Kinshasa — Le gouvernement de la République démocratique du Congo rejette les nominations effectuées par l’AFC/M23 à la tête de plusieurs établissements d’enseignement supérieur dans les villes de Goma et Bukavu, actuellement sous contrôle du mouvement rebelle.
Selon les informations rapportées par Radio Okapi le 10 août 2026, le mouvement aurait procédé à la désignation de responsables dans plusieurs institutions universitaires, une démarche que les autorités congolaises considèrent comme dépourvue de base légale.
Kinshasa conteste la légalité des nominations
Pour les autorités congolaises, les nominations opérées par l’AFC/M23 ne peuvent produire d’effets juridiques, les établissements concernés relevant de l’organisation administrative et académique de la République.
Cette position intervient alors que le mouvement rebelle poursuit la mise en place de structures administratives dans les territoires qu’il contrôle dans l’Est de la RDC.
Le gouvernement entend ainsi réaffirmer son autorité sur le secteur de l’enseignement supérieur, considéré comme un domaine relevant exclusivement des institutions étatiques légalement établies.
Dix établissements concernés
Les nominations concernent dix établissements d’enseignement supérieur situés à Goma et Bukavu, selon les informations disponibles.
Cette initiative intervient dans un contexte particulièrement sensible pour le système éducatif dans les zones contrôlées par l’AFC/M23. Depuis plusieurs mois, le mouvement cherche à mettre en place ses propres mécanismes de gestion administrative, notamment dans le secteur de l’éducation.

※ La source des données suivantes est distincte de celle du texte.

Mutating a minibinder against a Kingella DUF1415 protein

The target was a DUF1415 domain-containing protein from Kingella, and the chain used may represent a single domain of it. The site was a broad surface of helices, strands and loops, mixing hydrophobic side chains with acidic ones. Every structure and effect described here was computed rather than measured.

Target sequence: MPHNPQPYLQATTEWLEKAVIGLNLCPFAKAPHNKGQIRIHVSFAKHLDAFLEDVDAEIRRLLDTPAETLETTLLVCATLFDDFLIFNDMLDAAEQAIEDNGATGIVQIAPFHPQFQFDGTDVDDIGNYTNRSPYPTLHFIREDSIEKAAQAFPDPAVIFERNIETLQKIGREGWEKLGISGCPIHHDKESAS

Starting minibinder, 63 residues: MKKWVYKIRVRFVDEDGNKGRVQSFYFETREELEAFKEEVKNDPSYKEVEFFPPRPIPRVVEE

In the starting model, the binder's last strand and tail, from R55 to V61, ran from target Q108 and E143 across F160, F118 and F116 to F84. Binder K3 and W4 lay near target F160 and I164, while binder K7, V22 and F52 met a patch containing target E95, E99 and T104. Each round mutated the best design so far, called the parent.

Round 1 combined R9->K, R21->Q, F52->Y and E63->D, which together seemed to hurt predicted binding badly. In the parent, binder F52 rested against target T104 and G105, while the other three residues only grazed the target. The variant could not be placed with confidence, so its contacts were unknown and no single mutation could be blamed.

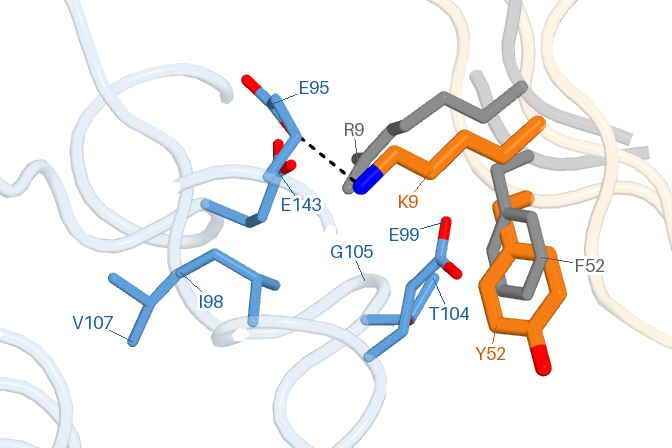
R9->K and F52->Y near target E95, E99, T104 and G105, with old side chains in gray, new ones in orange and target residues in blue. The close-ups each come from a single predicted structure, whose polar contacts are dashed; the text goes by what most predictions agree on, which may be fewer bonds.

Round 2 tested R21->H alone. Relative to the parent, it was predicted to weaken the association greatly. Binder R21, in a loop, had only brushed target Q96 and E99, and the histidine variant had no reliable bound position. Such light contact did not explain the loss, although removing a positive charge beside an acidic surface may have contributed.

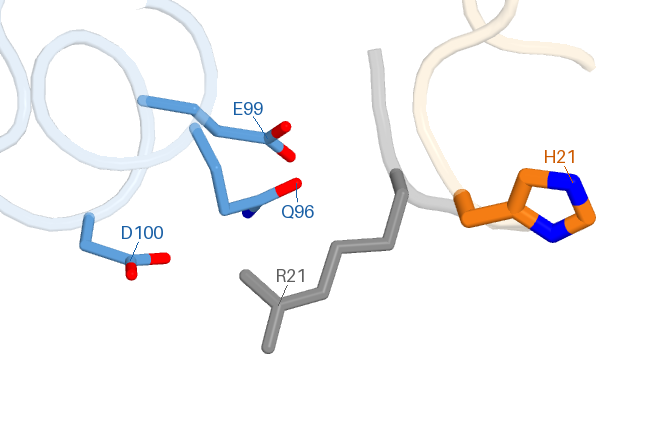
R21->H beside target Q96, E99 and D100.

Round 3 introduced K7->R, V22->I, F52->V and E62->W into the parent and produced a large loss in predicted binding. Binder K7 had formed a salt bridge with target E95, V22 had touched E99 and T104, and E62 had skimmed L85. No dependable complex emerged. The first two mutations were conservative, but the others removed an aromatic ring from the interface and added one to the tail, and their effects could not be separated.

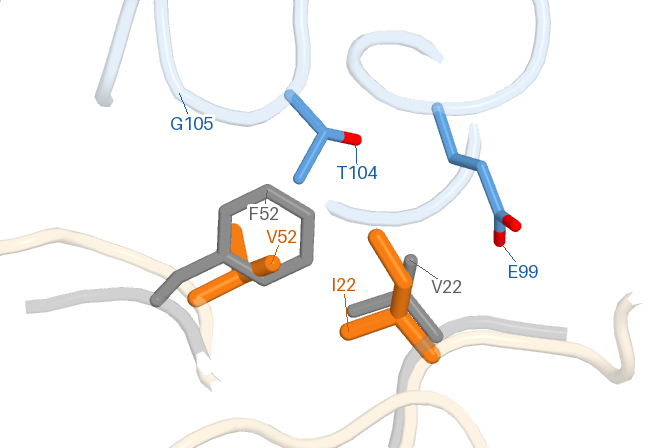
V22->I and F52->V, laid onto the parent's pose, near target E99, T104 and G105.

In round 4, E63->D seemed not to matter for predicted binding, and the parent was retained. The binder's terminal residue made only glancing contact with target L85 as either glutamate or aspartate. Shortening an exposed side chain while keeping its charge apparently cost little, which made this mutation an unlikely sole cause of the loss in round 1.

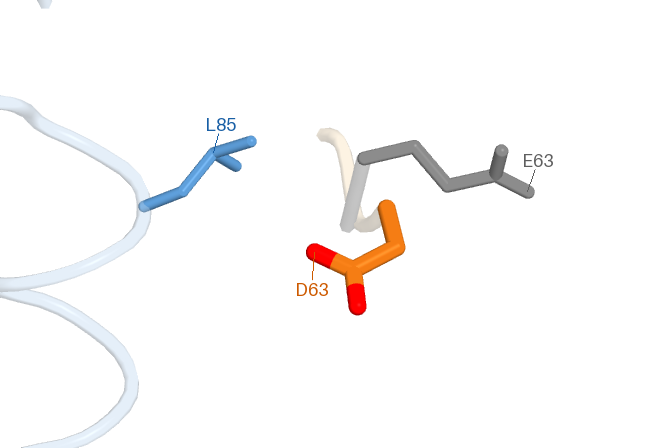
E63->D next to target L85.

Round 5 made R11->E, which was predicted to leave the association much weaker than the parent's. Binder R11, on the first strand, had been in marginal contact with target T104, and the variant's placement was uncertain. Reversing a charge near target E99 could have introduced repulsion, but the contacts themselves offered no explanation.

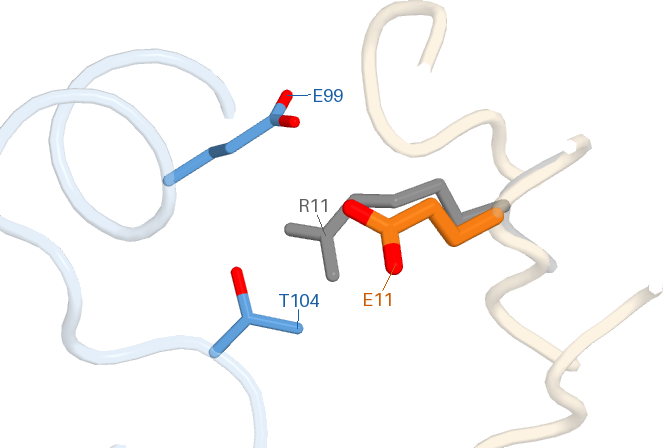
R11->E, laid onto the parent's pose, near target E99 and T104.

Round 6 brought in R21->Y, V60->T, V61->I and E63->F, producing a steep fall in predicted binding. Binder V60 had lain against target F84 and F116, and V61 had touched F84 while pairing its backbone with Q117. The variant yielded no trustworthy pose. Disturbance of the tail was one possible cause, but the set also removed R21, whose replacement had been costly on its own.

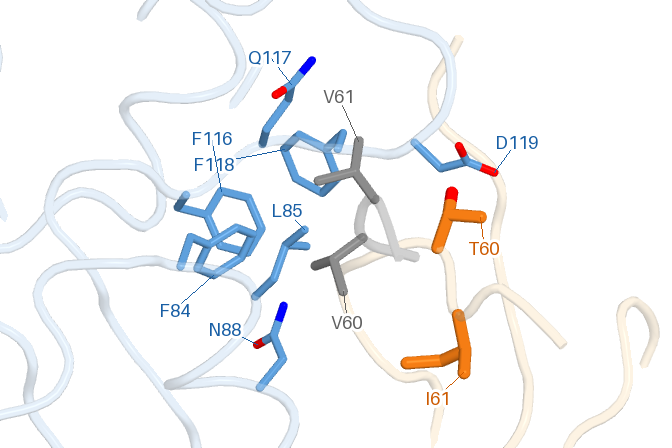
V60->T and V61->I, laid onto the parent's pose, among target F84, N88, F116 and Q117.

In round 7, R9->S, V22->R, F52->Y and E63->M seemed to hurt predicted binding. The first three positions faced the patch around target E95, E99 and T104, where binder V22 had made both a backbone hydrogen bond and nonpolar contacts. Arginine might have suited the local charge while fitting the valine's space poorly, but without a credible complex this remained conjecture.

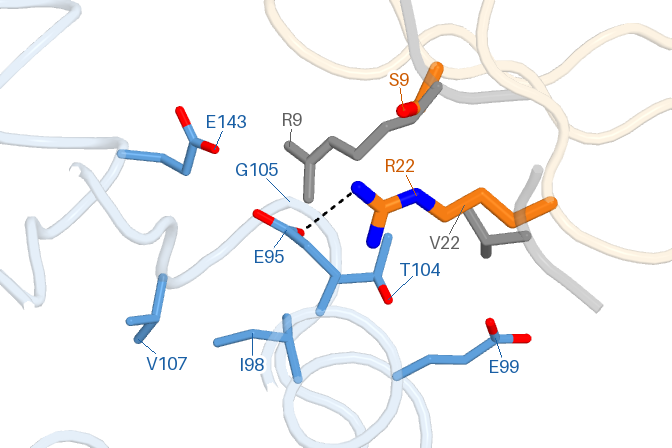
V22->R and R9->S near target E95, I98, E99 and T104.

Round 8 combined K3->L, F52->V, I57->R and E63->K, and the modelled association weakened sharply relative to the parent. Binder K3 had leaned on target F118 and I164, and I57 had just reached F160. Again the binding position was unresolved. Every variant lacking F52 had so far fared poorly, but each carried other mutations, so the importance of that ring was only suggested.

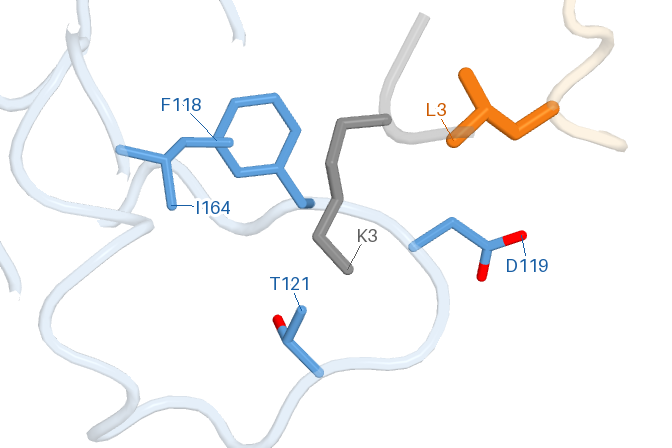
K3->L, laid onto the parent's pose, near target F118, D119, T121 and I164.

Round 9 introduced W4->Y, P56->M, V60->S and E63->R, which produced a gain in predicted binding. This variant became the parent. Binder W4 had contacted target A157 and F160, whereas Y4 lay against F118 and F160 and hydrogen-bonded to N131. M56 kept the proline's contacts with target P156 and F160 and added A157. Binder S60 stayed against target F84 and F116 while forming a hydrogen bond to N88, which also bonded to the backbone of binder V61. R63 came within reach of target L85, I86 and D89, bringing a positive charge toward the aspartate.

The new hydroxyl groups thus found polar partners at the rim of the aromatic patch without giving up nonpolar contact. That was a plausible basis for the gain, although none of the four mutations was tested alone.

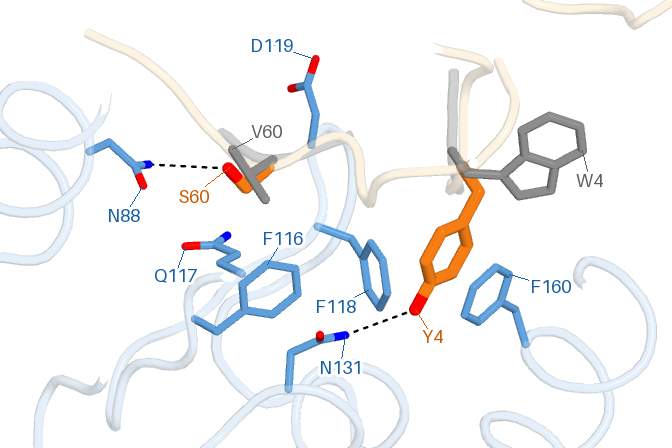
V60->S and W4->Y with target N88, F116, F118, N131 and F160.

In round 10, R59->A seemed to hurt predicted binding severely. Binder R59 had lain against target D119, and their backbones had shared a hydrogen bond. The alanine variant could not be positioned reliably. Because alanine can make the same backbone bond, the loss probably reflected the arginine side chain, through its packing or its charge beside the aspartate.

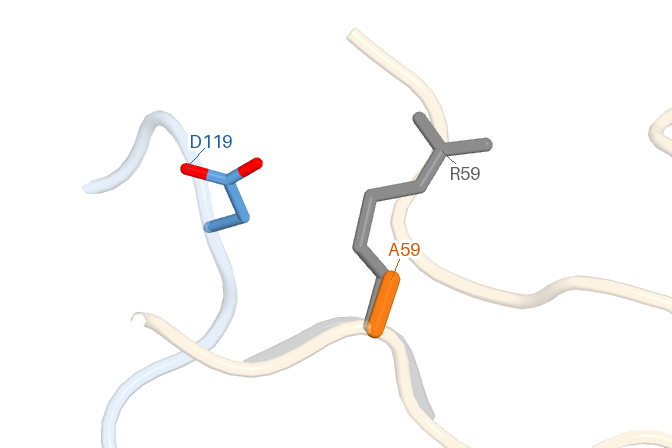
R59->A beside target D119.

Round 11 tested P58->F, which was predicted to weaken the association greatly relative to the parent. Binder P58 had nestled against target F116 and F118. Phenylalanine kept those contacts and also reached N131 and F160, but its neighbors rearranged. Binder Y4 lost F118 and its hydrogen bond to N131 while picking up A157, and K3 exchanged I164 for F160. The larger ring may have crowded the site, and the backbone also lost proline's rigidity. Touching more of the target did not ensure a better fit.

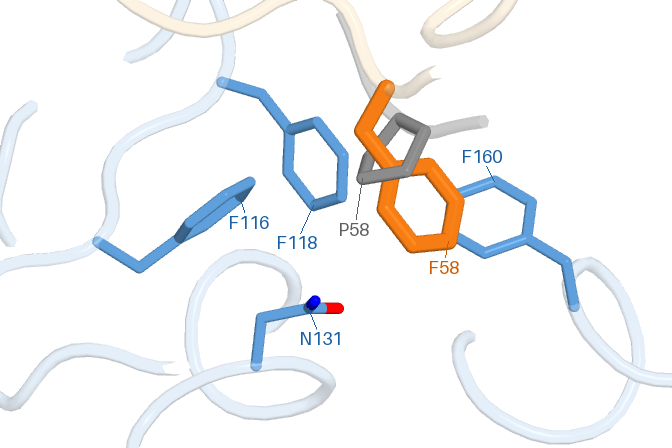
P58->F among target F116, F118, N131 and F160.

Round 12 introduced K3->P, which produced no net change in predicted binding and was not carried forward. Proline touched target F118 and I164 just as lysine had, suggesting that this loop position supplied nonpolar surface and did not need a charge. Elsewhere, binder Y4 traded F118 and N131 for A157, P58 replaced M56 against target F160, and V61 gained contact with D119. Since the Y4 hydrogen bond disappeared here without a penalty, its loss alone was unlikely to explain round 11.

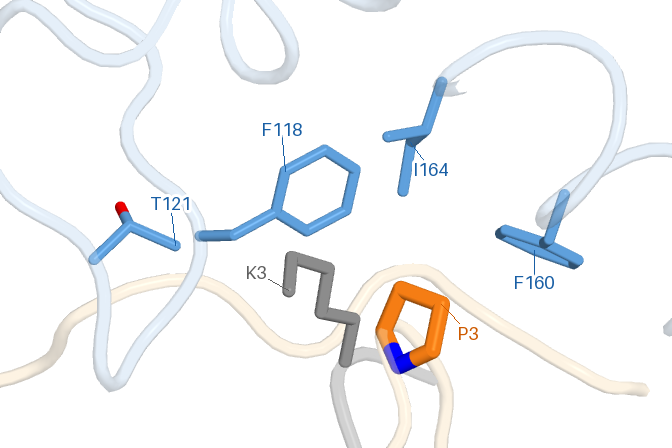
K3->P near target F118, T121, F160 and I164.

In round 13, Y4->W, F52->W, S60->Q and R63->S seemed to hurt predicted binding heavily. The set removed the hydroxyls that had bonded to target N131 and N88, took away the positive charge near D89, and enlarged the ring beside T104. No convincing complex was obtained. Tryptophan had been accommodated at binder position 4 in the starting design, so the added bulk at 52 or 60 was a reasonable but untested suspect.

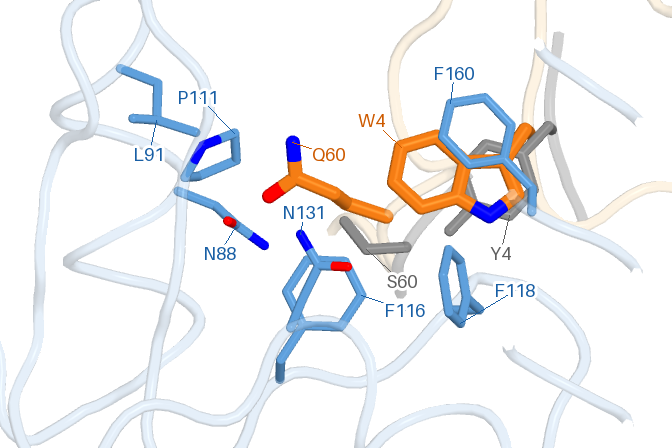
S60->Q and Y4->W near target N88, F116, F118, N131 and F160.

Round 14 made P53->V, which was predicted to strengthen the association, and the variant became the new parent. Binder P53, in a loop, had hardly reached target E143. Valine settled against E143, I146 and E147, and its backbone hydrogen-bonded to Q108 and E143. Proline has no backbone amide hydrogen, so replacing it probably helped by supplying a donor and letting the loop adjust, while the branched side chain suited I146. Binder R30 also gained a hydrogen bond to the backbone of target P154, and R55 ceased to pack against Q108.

En juillet dernier, Radio Okapi rapportait déjà que l’AFC/M23 avait annoncé de nouvelles règles concernant la gestion administrative et financière des établissements scolaires dans certaines zones du Sud-Lubero.
Une nouvelle bataille autour de l’administration des territoires contrôlés
Au-delà de la question universitaire, ces nominations illustrent la confrontation entre deux logiques d’autorité dans les territoires contrôlés par l’AFC/M23.
D’un côté, le gouvernement central continue de considérer les institutions installées par le mouvement comme illégales. De l’autre, l’AFC/M23 cherche progressivement à structurer une administration dans les zones placées sous son contrôle.
L’éducation et l’enseignement supérieur deviennent ainsi des secteurs importants dans cette bataille institutionnelle, avec des conséquences potentielles pour les étudiants, les enseignants et le fonctionnement des établissements concernés.
Quelle conséquence pour les étudiants ?
La situation pourrait soulever des interrogations sur la continuité administrative et académique des établissements concernés, notamment concernant la reconnaissance des décisions prises par les responsables désignés par l’AFC/M23.
Pour les étudiants et les membres du personnel académique, l’enjeu est de savoir dans quelle mesure ces institutions pourront continuer à fonctionner normalement dans un environnement marqué par le conflit et la contestation de l’autorité administrative.
À ce stade, Kinshasa maintient donc sa position : les nominations opérées par l’AFC/M23 ne sont pas reconnues par le gouvernement congolais.
Cette nouvelle controverse intervient alors que la crise sécuritaire dans l’Est de la RDC continue de se traduire par une profonde perturbation des structures administratives et sociales dans les zones sous contrôle du mouvement.